**Required action:** In the entries that follow, find each line with the word "salt" and copy it.

***** Supplied material

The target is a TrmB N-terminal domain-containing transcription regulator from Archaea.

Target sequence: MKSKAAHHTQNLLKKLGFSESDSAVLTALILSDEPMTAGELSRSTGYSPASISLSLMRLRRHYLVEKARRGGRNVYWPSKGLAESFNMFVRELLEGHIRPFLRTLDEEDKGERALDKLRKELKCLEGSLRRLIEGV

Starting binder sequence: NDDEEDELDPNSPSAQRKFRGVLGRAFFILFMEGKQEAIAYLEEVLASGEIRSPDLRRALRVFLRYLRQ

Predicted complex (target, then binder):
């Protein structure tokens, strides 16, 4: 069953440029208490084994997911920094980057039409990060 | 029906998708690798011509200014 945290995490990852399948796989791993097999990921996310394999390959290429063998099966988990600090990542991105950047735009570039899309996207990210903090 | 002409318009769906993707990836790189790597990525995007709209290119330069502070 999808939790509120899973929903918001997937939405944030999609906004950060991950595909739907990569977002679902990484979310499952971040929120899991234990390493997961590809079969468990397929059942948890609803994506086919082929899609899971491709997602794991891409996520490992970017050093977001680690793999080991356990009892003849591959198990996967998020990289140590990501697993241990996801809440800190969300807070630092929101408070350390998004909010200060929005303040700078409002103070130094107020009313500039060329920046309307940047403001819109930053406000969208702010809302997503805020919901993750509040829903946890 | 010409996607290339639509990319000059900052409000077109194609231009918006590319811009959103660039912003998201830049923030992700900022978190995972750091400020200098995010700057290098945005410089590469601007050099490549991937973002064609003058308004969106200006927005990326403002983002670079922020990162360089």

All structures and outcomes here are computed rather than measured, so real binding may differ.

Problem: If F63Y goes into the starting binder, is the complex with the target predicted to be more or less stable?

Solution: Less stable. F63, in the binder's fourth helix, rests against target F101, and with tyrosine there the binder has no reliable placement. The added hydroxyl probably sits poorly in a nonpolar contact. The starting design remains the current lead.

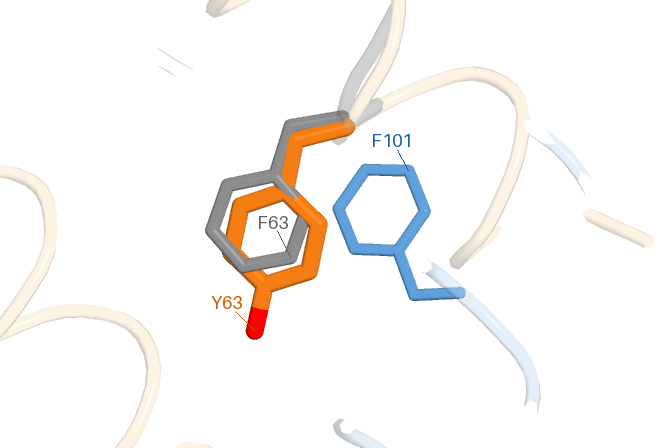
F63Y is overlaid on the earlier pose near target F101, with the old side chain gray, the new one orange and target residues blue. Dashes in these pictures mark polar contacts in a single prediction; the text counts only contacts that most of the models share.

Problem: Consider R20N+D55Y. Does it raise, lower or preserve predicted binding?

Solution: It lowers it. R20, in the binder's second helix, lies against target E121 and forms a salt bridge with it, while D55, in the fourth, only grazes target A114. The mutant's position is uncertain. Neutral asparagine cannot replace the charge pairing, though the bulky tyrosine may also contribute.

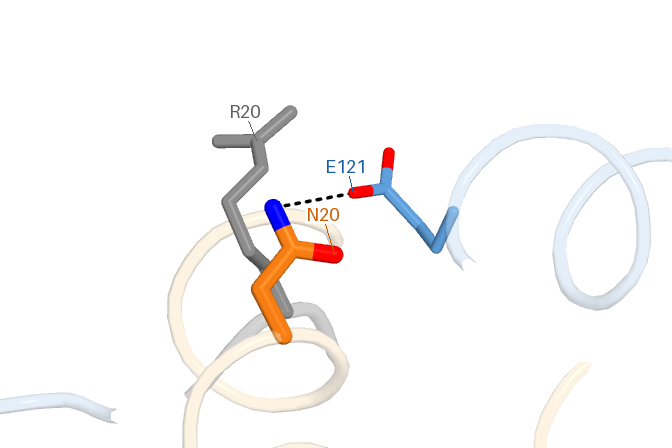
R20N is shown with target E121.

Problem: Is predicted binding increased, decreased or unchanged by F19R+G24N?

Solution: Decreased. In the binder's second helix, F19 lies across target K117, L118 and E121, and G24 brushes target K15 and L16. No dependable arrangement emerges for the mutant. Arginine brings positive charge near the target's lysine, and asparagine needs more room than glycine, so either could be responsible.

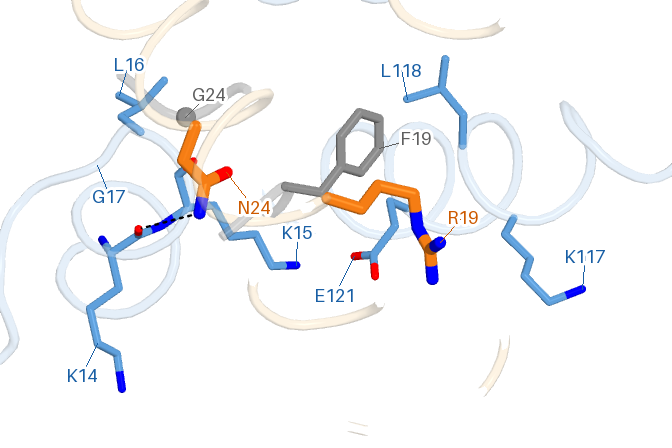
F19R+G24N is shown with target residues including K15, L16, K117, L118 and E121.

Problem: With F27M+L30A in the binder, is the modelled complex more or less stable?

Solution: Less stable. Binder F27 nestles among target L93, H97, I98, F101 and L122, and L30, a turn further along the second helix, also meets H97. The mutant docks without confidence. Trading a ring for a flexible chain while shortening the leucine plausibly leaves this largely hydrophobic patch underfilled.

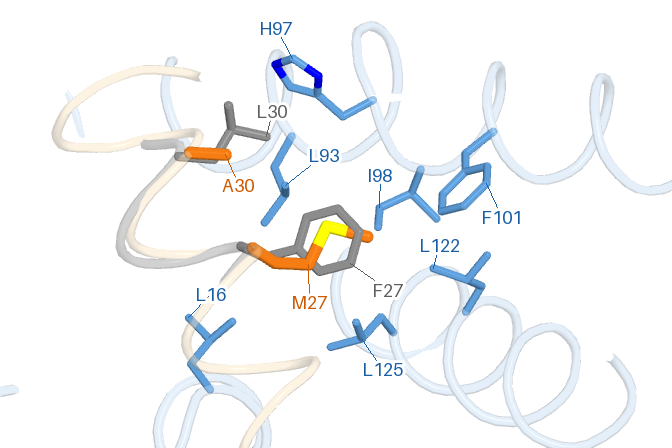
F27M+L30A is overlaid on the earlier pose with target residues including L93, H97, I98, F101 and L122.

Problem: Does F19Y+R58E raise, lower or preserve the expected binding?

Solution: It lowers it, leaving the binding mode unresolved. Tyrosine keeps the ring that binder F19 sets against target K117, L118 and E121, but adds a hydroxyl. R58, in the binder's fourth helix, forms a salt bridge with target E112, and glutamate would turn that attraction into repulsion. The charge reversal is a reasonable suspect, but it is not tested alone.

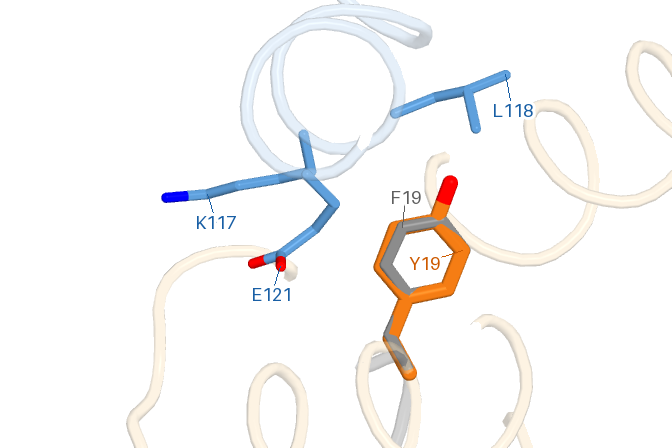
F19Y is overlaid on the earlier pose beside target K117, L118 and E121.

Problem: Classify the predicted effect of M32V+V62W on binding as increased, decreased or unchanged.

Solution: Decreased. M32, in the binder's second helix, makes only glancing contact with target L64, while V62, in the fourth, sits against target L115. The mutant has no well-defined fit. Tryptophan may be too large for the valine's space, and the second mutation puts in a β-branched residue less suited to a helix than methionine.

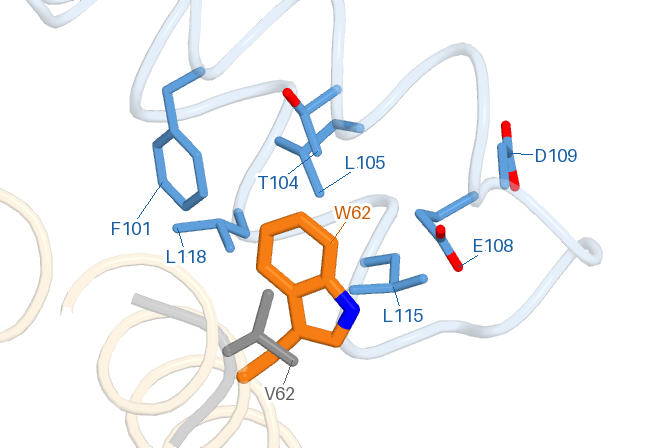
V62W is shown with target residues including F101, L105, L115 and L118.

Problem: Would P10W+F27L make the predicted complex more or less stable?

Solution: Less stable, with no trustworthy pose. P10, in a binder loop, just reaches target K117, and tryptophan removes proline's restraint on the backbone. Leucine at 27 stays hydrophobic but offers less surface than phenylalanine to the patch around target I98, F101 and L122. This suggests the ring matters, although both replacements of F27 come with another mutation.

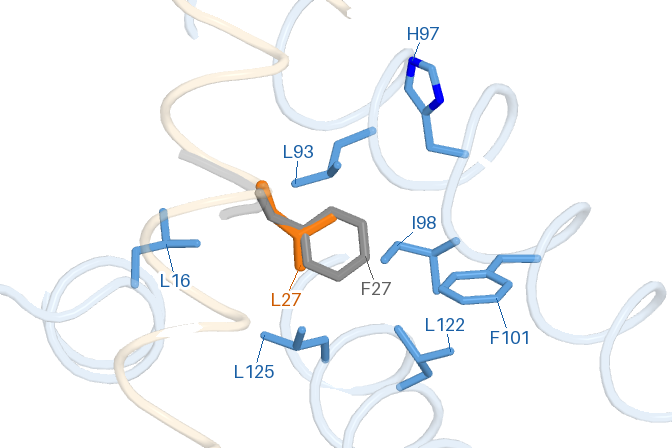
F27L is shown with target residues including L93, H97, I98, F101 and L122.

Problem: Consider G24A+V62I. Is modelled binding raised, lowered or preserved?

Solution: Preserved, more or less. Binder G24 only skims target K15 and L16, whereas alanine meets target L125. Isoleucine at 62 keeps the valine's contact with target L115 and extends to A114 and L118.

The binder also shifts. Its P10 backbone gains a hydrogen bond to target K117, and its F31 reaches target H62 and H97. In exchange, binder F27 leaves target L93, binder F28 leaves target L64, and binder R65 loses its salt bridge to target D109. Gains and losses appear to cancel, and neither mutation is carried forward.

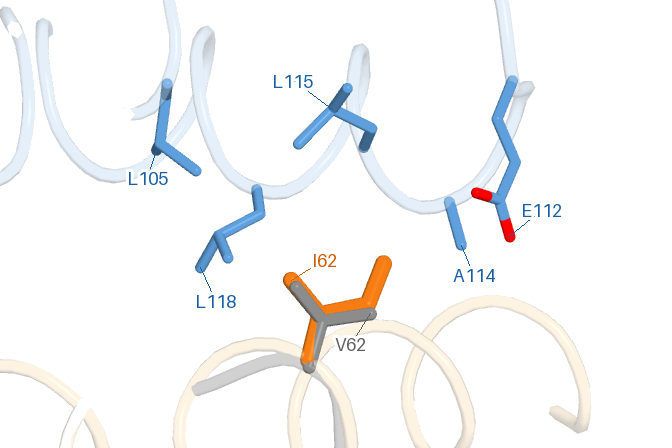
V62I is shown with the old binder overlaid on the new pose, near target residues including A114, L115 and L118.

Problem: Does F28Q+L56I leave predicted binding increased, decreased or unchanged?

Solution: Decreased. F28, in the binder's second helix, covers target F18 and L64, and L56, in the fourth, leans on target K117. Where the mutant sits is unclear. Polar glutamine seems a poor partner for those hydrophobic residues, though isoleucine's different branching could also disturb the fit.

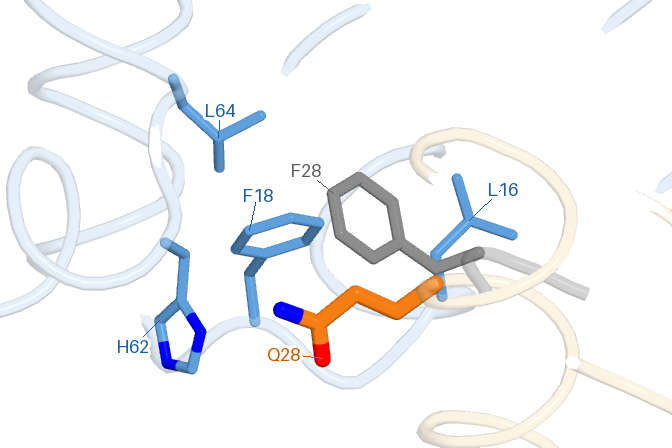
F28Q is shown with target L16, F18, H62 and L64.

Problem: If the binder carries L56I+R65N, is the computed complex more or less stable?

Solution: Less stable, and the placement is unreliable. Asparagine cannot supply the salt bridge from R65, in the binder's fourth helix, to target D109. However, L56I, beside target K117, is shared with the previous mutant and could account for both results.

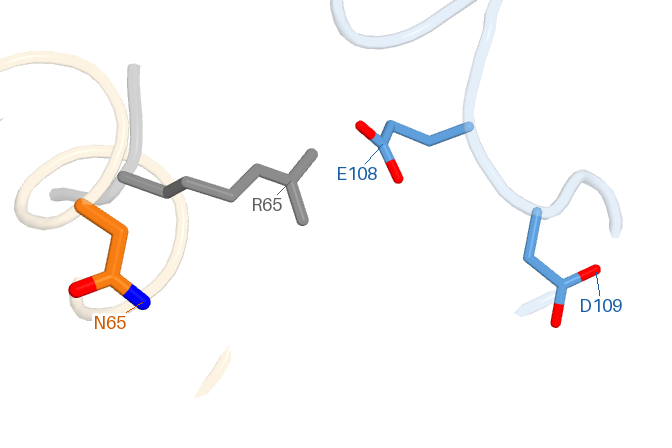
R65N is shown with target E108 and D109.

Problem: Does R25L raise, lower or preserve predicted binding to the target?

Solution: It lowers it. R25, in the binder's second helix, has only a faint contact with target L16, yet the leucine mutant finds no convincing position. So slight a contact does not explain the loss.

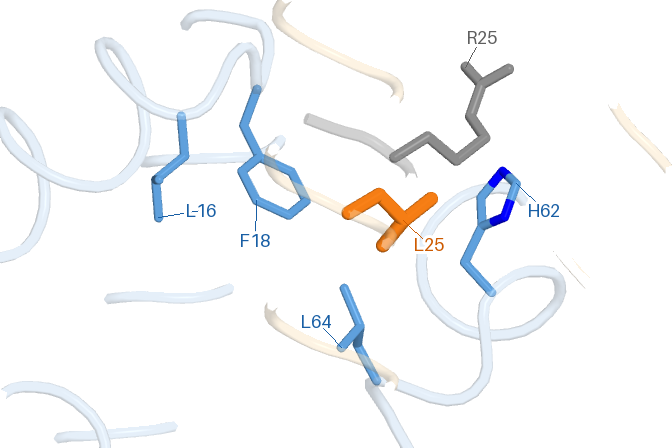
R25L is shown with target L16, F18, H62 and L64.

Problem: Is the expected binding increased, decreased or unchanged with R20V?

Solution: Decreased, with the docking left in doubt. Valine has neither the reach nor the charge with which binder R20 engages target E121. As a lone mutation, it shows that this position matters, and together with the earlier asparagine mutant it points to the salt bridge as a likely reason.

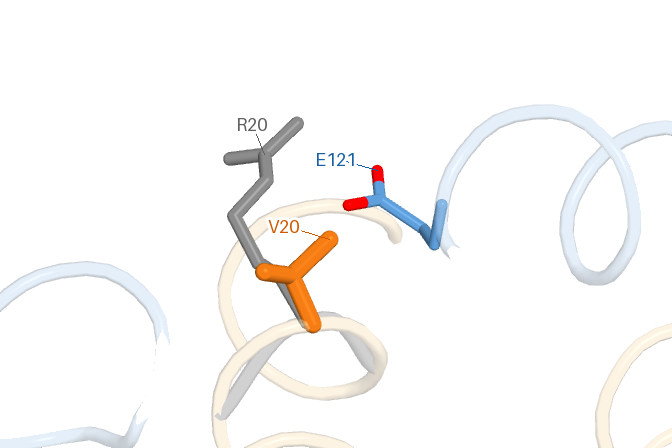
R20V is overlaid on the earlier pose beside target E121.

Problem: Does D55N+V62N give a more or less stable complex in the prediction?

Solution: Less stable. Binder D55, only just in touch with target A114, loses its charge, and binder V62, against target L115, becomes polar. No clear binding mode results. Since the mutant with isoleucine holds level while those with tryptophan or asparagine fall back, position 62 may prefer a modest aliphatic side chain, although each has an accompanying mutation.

**********

**Result of this exercise:**
Solution: It lowers it. R20, in the binder's second helix, lies against target E121 and forms a salt bridge with it, while D55, in the fourth, only grazes target A114. The mutant's position is uncertain. Neutral asparagine cannot replace the charge pairing, though the bulky tyrosine may also contribute.
Solution: It lowers it, leaving the binding mode unresolved. Tyrosine keeps the ring that binder F19 sets against target K117, L118 and E121, but adds a hydroxyl. R58, in the binder's fourth helix, forms a salt bridge with target E112, and glutamate would turn that attraction into repulsion. The charge reversal is a reasonable suspect, but it is not tested alone.
The binder also shifts. Its P10 backbone gains a hydrogen bond to target K117, and its F31 reaches target H62 and H97. In exchange, binder F27 leaves target L93, binder F28 leaves target L64, and binder R65 loses its salt bridge to target D109. Gains and losses appear to cancel, and neither mutation is carried forward.
Solution: Less stable, and the placement is unreliable. Asparagine cannot supply the salt bridge from R65, in the binder's fourth helix, to target D109. However, L56I, beside target K117, is shared with the previous mutant and could account for both results.
Solution: Decreased, with the docking left in doubt. Valine has neither the reach nor the charge with which binder R20 engages target E121. As a lone mutation, it shows that this position matters, and together with the earlier asparagine mutant it points to the salt bridge as a likely reason.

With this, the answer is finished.